A nome della Sei Giorni delle Rose e del Comitato di gestione del velodromo Pavesi, Claudio Santi commenta: «È una gran bella soddisfazione per tutti i collaboratori, gli amici e i sostenitori del velodromo di Fiorenzuola. Per il Velodromo “Attilio Pavesi” di Fiorenzuola e per la cittadina in generale, è senza dubbio motivo d’orgoglio sapere che il proprio nome venga ricordato da Sir Chris Hoy con tanto affetto e possa in questo modo accompagnare le pedalate di tanti ciclisti in giro per il mondo, che siano giovani campioni o semplici appassionati».
Da parte sua Alberto Dallatana, presidente associazione velodromo di Fiorenzuola, aggiunge: «È una sorpresa veramente gradita. Dobbiamo dire grazie a Sir Chris Hoy, perché in questo modo onora il nome del nostro Velodromo e, soprattutto, l’impegno di tutte le persone che da oltre quindici anni si sono date da fare per organizzare numerose manifestazioni, fra cui spiccano le tante gare internazionali. Hoy fa già parte del Museo Attilio Pavesi, una sorta di “Hall of fame” all'interno del Velodromo: il minimo che possiamo fare per ricambiarlo della sua riconoscenza è invitarlo il 21 febbraio nel gioiello di Fiorenzuola, il Teatro Giuseppe Verdi alla presentazione della prossima edizione della Sei Giorni delle Rose, in parallelo alla quale si correrà anche quest’anno la gara internazionale di classe 1 Uci, (dal 14 al 19 luglio). Averlo con noi con la sua bicicletta "Fiorenzuola" sarebbe un onore».
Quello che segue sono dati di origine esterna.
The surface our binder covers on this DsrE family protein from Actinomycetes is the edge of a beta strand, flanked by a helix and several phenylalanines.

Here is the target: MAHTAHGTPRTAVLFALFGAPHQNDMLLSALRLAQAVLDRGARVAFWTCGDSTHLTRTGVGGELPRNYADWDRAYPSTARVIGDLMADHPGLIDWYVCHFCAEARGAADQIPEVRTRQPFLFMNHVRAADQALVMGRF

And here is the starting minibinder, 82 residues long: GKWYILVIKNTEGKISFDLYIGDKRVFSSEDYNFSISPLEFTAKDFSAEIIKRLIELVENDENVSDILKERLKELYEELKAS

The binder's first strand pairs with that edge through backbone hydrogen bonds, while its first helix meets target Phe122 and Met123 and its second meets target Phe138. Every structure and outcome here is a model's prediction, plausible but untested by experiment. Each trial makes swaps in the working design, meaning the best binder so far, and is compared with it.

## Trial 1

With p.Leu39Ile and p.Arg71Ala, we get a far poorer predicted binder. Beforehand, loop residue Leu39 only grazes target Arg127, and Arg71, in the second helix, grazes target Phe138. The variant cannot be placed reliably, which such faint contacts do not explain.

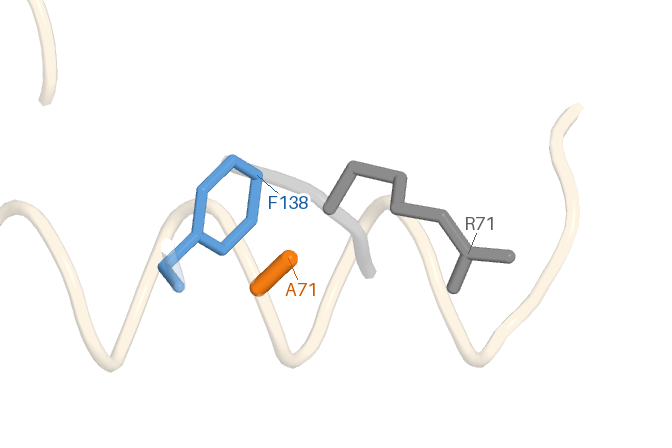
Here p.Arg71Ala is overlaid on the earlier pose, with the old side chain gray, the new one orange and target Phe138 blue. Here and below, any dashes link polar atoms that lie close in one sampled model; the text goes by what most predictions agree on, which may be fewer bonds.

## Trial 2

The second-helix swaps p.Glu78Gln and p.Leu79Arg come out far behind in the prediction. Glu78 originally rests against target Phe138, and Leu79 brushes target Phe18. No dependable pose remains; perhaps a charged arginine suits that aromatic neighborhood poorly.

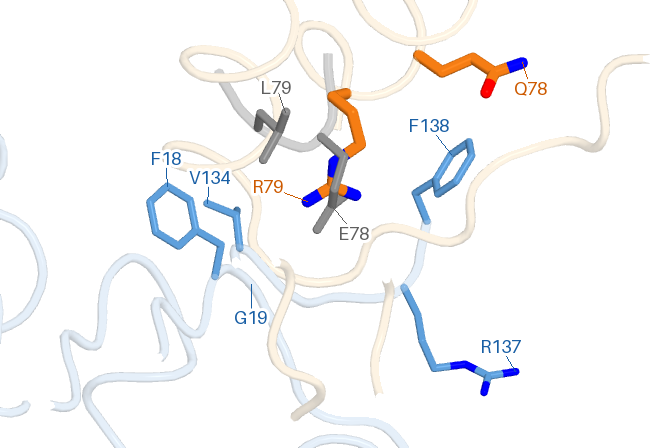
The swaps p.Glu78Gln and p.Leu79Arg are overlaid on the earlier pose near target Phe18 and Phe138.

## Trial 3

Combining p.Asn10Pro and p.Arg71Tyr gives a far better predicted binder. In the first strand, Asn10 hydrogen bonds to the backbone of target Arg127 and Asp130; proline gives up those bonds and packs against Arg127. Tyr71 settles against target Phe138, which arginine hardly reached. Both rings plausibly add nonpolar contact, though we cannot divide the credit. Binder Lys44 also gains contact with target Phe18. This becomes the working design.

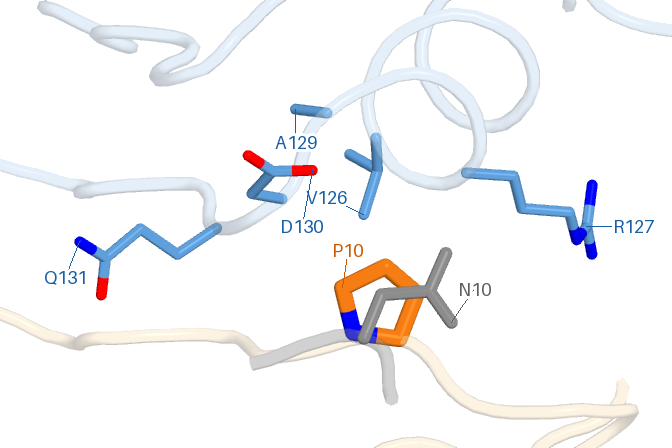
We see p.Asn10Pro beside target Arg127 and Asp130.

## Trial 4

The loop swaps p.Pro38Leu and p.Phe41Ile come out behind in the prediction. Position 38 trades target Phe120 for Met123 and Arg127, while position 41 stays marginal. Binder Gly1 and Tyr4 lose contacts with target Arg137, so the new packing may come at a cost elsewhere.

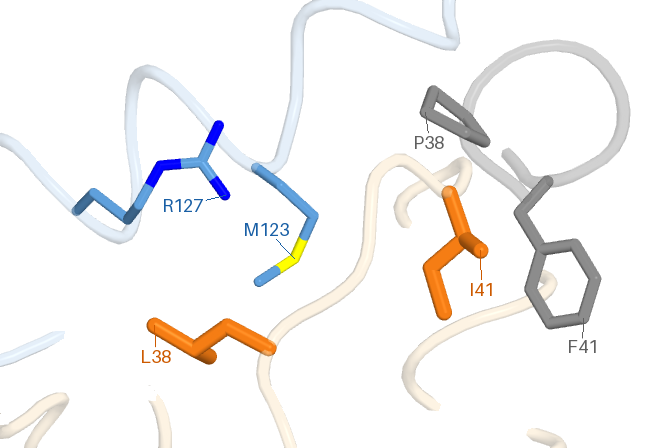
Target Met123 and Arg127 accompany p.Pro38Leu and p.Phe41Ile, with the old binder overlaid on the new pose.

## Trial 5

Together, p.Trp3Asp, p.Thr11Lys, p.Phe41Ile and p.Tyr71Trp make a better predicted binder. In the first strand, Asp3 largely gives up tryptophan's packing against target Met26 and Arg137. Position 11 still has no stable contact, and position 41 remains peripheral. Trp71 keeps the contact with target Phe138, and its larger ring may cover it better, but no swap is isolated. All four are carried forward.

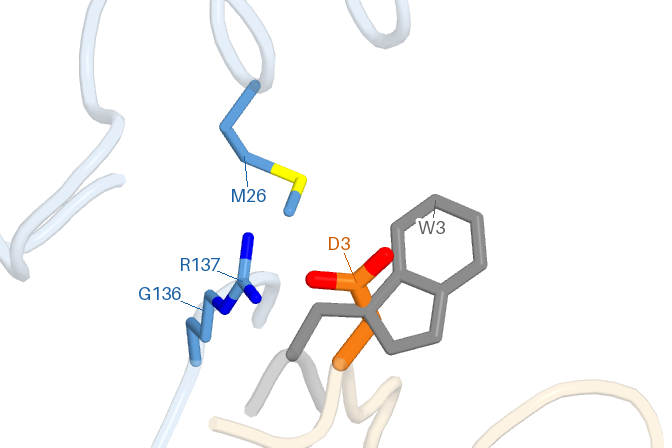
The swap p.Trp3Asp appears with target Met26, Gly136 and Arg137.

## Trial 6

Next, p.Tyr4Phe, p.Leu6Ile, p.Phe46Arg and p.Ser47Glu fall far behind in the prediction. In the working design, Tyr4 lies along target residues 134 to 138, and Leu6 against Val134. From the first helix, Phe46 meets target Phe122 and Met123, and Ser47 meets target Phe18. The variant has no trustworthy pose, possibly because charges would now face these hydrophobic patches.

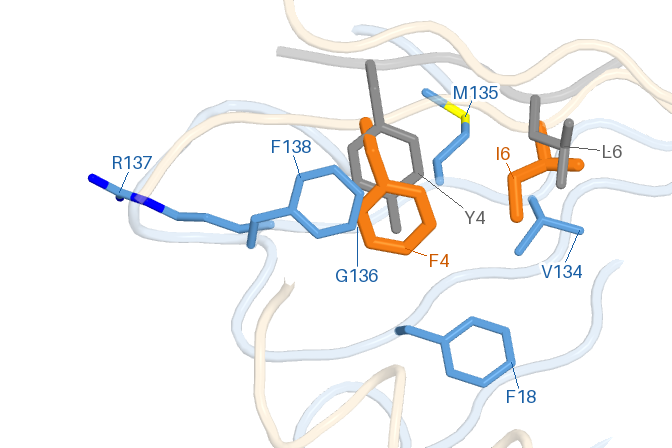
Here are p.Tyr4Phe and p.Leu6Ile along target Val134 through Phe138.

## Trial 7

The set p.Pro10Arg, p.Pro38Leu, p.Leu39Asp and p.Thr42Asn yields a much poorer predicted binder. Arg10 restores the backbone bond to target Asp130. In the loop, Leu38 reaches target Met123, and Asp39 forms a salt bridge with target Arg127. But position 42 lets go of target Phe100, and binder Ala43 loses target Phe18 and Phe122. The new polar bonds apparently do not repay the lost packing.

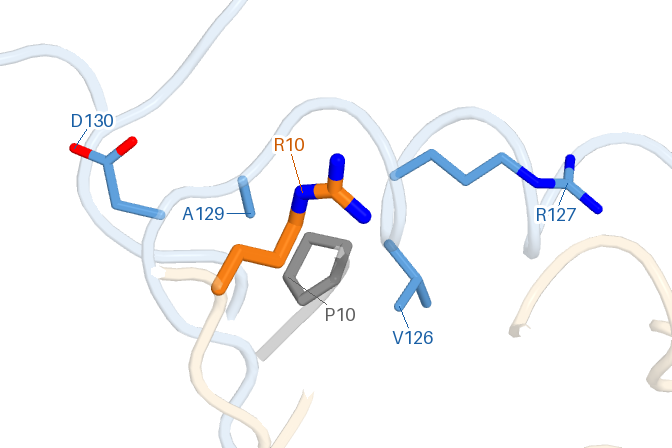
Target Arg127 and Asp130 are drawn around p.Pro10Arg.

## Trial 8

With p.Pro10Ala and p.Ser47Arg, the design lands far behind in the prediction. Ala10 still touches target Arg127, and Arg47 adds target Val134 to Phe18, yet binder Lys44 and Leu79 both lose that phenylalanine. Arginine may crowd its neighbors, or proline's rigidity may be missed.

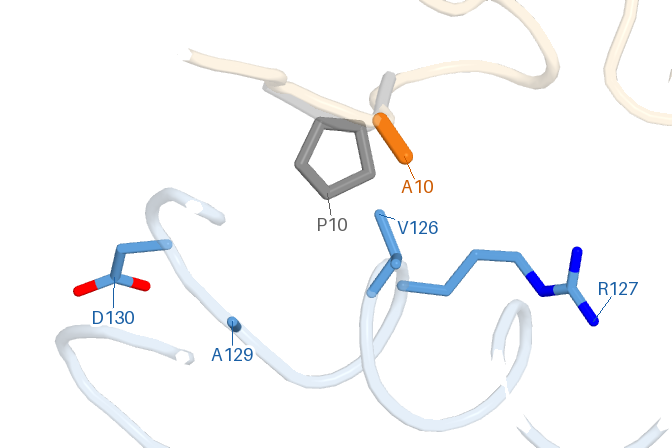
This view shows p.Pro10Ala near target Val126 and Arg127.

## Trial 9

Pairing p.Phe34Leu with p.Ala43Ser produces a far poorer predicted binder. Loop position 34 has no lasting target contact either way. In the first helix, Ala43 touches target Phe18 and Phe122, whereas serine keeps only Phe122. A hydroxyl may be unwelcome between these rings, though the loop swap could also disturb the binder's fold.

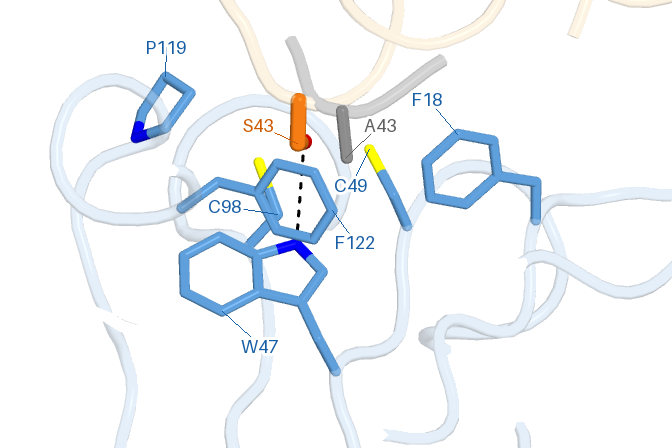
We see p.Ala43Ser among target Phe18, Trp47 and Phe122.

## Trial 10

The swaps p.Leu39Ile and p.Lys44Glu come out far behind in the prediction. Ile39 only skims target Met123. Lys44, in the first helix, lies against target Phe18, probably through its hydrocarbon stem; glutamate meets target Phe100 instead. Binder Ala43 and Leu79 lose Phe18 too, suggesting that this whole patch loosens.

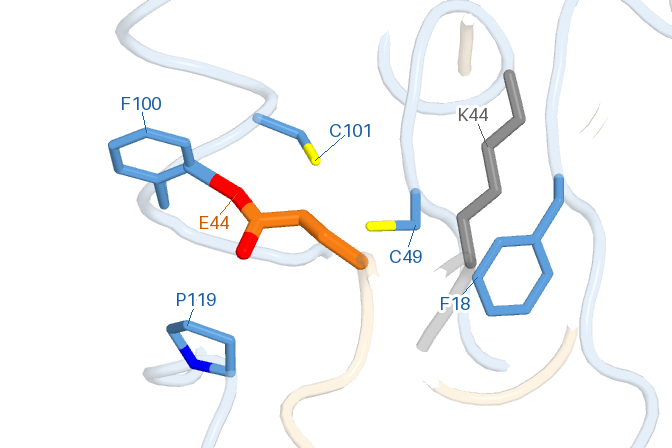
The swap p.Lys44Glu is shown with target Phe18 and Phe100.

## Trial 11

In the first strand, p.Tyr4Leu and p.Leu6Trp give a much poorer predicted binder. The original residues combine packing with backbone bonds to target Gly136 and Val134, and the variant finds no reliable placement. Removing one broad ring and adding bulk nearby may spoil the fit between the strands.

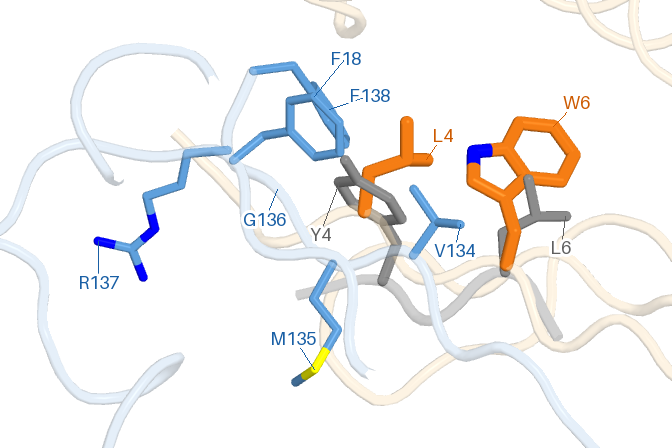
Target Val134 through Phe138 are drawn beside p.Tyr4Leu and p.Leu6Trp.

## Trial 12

FIORENZUOLA 1997 - Velocità Olimpica uomini

1. Polonia (Grzegorz Krejner, Marcin Mientki, Grzegorz Trebski)
2. Gran Bretagna (Chris Hoy, Graig Maclean, Graig Percival)
3. Giappone (Narihiro Inamura, Keiji Kojima, Noriaki Mabuchi)

FIORENZUOLA 1999 - Velocità Olimpica uomini

1. Gran Bretagna (Chris Hoy, Graig Maclean, Queally)
2. Spagna (Moreno, Ortega, Escuredo)
3. Grecia (Georgalis, Vassilopoulos, Himonetos)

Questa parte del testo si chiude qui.